┌──
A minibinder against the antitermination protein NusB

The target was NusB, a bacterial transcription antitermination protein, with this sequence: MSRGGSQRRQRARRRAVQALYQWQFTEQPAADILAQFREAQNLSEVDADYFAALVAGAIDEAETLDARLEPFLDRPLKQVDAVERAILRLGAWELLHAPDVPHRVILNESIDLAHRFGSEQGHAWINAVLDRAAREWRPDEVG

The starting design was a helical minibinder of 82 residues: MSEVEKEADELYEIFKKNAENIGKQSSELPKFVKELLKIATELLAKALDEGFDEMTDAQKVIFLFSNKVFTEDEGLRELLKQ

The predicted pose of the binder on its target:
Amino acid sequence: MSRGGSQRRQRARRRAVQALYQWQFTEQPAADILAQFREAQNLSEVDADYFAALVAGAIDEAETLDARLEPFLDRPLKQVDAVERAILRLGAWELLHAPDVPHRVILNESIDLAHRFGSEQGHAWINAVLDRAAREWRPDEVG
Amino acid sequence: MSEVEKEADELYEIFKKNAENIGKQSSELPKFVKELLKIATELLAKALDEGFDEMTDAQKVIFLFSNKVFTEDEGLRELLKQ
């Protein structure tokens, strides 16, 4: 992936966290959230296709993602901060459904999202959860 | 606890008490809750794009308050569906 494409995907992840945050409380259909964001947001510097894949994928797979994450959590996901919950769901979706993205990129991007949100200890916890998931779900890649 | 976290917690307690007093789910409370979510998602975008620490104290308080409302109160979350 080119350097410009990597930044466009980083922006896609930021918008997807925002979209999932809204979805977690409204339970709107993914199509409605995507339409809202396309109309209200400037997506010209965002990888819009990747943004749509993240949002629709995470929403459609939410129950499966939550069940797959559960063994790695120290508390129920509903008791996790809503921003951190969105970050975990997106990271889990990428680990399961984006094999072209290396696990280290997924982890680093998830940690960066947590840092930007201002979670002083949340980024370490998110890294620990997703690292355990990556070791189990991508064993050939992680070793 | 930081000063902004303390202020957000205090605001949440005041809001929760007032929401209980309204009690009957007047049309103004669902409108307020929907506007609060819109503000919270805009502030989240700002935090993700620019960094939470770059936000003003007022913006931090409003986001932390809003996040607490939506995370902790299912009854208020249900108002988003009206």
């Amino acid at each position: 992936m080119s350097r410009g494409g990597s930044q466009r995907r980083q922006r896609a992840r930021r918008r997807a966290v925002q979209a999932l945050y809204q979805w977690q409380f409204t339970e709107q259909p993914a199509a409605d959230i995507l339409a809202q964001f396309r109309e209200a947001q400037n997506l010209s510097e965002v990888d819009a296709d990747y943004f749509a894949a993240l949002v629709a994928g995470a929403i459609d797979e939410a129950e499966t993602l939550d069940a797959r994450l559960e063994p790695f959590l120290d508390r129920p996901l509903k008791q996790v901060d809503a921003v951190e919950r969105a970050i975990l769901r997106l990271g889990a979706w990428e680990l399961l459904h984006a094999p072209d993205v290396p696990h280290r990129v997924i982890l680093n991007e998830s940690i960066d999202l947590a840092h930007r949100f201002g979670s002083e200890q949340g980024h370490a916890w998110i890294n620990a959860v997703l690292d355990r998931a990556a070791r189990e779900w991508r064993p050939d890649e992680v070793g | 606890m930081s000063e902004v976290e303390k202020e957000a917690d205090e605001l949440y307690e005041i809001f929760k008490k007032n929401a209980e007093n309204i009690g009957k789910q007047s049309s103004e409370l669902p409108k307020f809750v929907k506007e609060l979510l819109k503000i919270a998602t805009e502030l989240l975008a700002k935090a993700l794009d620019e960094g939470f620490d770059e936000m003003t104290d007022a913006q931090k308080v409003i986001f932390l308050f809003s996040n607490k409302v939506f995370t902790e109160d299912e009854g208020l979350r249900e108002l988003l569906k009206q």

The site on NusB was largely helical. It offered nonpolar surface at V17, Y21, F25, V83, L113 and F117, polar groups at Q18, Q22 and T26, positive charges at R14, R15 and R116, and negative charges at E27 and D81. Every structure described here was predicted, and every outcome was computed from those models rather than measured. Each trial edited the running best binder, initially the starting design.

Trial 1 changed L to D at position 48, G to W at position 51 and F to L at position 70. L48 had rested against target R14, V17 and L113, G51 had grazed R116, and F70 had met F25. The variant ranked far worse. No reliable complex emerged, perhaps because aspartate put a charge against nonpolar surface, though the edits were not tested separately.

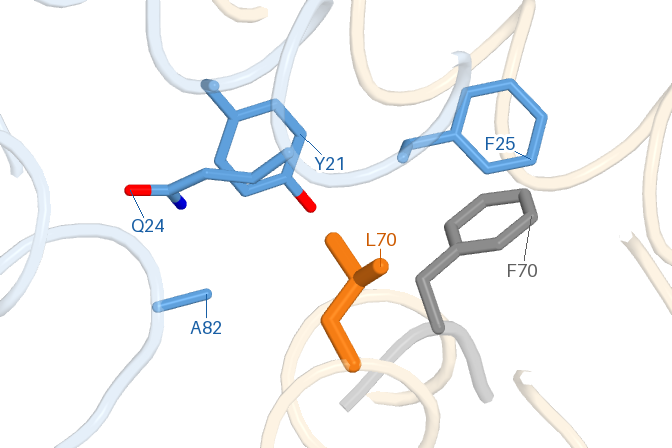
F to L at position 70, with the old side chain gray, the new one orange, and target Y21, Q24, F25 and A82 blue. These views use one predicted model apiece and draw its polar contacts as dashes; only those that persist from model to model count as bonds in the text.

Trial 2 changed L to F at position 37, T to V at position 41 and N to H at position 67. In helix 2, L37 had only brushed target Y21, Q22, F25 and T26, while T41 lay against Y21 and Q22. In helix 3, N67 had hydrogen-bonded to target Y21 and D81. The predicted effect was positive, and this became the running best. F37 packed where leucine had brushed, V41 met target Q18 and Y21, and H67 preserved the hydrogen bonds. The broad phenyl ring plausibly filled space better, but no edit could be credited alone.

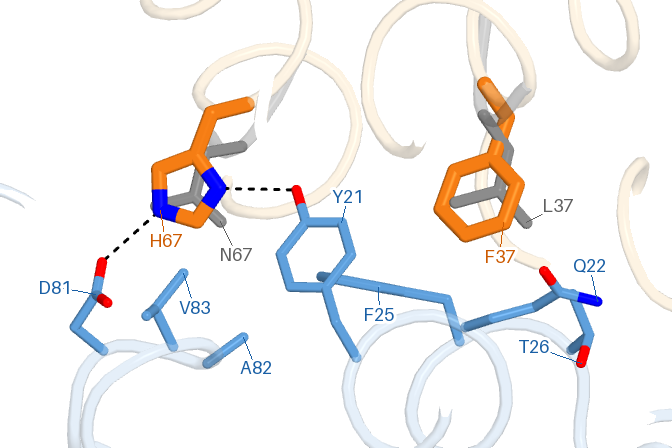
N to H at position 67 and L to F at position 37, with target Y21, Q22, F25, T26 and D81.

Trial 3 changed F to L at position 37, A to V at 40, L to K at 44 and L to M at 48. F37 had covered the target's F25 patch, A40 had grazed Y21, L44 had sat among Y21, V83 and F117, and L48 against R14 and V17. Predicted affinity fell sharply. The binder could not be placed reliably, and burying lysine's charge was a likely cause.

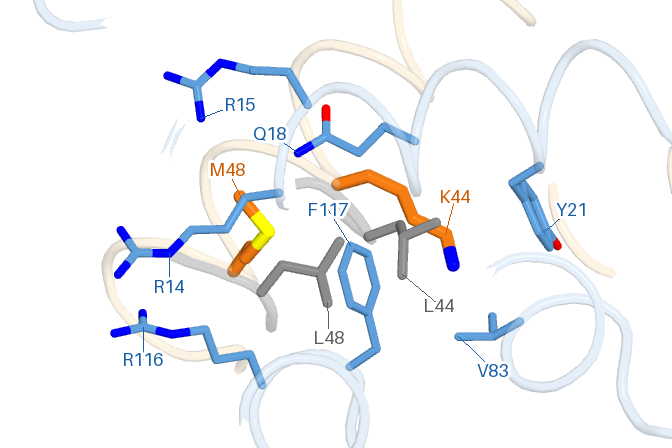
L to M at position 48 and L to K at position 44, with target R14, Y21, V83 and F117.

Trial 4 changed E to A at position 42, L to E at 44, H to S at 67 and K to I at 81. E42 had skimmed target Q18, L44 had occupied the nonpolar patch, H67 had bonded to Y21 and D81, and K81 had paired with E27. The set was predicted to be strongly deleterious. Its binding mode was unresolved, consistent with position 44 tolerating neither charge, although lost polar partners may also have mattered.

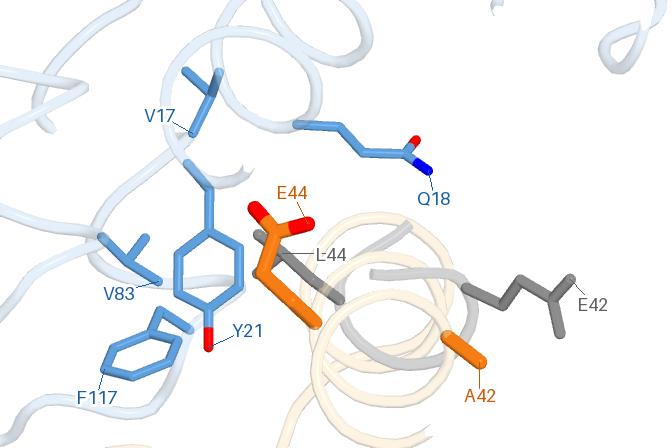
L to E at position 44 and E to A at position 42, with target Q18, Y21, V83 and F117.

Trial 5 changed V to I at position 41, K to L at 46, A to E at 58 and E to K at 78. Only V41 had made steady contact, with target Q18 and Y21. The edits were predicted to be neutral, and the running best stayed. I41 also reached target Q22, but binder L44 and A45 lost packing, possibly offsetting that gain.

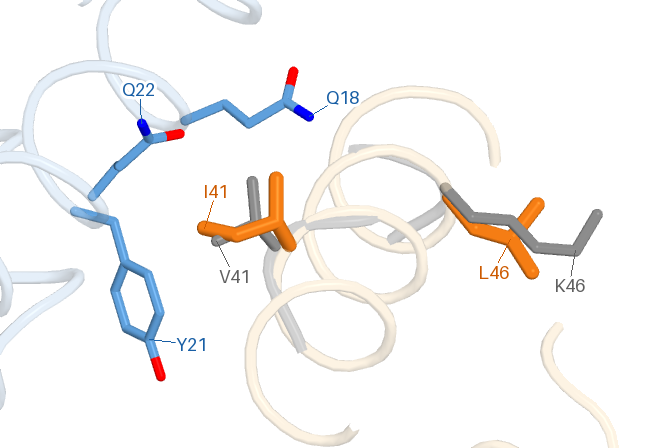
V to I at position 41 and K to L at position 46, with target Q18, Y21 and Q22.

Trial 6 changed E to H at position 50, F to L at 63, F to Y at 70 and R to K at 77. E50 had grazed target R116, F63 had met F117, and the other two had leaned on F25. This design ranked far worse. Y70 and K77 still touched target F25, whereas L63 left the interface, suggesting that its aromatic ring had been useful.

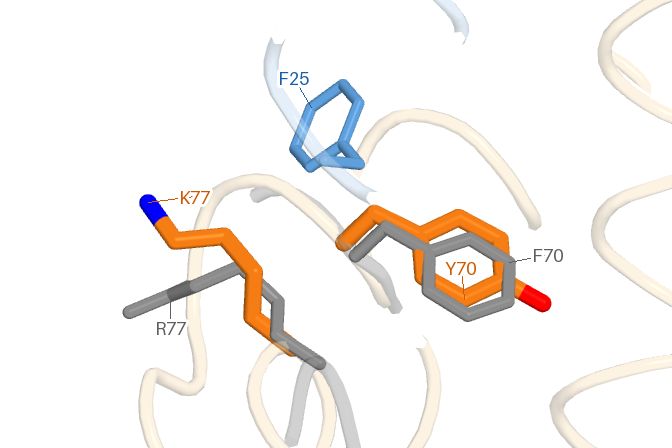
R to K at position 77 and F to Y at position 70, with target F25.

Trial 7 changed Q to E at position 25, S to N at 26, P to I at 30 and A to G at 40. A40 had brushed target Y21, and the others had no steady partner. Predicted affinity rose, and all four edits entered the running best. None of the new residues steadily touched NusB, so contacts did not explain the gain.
└──
[The task]:
Print everything from the line with "L to M at position" down to the line with "L to E at position" in the entries above, both lines included and nothing more, without the pictures.

[Answer to the exercise]:
L to M at position 48 and L to K at position 44, with target R14, Y21, V83 and F117.

Trial 4 changed E to A at position 42, L to E at 44, H to S at 67 and K to I at 81. E42 had skimmed target Q18, L44 had occupied the nonpolar patch, H67 had bonded to Y21 and D81, and K81 had paired with E27. The set was predicted to be strongly deleterious. Its binding mode was unresolved, consistent with position 44 tolerating neither charge, although lost polar partners may also have mattered.

L to E at position 44 and E to A at position 42, with target Q18, Y21, V83 and F117.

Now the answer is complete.